The reader in an implementation of a fixed grid of passive RFID tags can be small enough to be portable by blind people. An example is a prototype called SmartVision (Fernandes, Filipea, Costa, & Barroso, 2014), aimed at providing location-based services for the blind. The prototype is based on the same principle as the example above. There is a base layer of RFID tags which marks the area the people can move and several “layers” of points of interest (POI). Of course, the tags used still only store their ID information; whether a specific tag belongs to layers with POIs is associated in the GIS database. This way, people can navigate (or be informed about their position) on many levels, e.g. on a position marked as ‘safe’ (not wet, for example, since the database can be updated in real-time) and marked as ‘room 5’.
It is possible, however, to use RFID-based positioning system as above but for linear location sensing; along a path, for example. Active RFID systems operating at high frequencies (microwave) are already being used for electronic toll collection on motorways. Though they can be used (and are used) for tracking of vehicles and road traffic monitoring, they do not provide ‘position’ information in the sense of exact location of a vehicle on the road. Contrary to indoor positioning, the main challenge here is the moving speed of the tracked object (the car) and the selection of an RFID system with transponders able to communicate whilst moving at high speeds. In addition, the reader and the middleware installed on the car must be able to handle high data rate, given that many tags are read in a short time frame. Even if the tags only communicate their ID codes, the data adds up. In the experimentation setting of (Chon, Jun, Jung, & An, 2004), the reader moving at 165 km/h needs 81 cm of travel distance to read 128 bits of data from a stationary tag, therefore, its read range has to be at least 81 cm.
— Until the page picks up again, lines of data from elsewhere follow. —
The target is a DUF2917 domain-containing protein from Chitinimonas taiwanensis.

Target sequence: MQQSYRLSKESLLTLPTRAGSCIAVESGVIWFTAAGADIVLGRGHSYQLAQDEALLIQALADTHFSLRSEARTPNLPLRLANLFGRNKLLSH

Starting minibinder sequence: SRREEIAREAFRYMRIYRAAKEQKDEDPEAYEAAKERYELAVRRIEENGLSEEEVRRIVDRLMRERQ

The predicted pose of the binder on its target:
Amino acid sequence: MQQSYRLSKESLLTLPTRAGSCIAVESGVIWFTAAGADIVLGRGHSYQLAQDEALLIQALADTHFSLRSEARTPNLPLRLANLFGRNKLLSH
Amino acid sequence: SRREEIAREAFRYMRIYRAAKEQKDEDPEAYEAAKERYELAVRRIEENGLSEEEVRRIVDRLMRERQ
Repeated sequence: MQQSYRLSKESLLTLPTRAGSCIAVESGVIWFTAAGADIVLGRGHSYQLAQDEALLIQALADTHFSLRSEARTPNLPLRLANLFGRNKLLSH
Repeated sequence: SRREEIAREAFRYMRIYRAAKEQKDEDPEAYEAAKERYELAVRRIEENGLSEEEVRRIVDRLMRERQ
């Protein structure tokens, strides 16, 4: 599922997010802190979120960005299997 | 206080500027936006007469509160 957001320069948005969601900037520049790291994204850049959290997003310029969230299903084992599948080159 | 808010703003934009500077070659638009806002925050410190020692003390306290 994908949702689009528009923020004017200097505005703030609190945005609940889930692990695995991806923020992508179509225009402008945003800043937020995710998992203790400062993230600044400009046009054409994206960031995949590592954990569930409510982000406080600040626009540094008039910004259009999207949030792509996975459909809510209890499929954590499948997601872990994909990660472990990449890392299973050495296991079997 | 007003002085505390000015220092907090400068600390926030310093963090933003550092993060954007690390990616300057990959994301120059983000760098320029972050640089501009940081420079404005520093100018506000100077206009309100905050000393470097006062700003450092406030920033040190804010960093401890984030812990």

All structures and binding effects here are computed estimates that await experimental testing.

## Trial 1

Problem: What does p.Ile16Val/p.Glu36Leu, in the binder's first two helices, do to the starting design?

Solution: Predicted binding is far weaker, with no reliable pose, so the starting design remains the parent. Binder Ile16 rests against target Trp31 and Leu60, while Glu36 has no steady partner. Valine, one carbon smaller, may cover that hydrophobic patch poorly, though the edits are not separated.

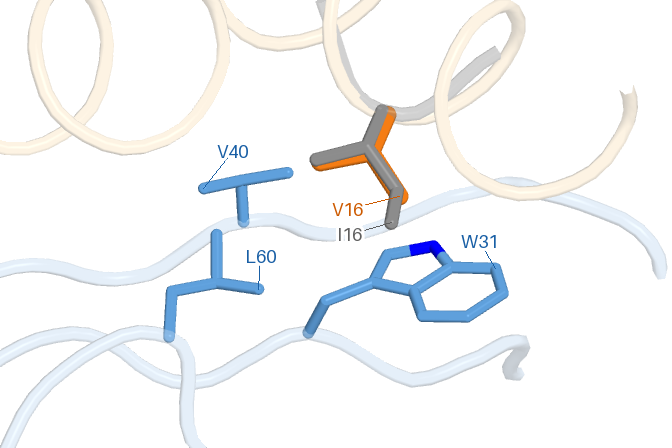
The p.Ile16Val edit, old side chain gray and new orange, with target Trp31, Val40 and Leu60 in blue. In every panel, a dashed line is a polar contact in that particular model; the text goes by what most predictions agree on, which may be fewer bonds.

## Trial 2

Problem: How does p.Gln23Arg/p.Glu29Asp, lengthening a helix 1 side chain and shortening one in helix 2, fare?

The implementation opposite of §3.1 is to set readers to a fixed and known position and estimate the position of RFID tags within their interrogation field. The techniques used for this purpose are the ones presented in §1.3.
Implementing an RFID-based system for positioning, especially indoor positioning, can have some advantages over competitive systems. RFID generally is a simple, flexible, portable and low-cost system that can provide identification, in a supply chain for example, and location information at the same time. However, the communication is one-way when dealing with passive tags and undesirable multipath effects are observed (Bai, Wu, Wu, & Zhang, 2012).
While the positioning techniques mentioned above are mainly focused on either 2D or 2.5D, the possibilities offered by a 3D positioning system are significant, especially in work sites. An example of such a location sensing system is by (Ko, 2013) and provides users with an alternative to the RFID-based symbolic tracking methods, such as the ones in a supply chain.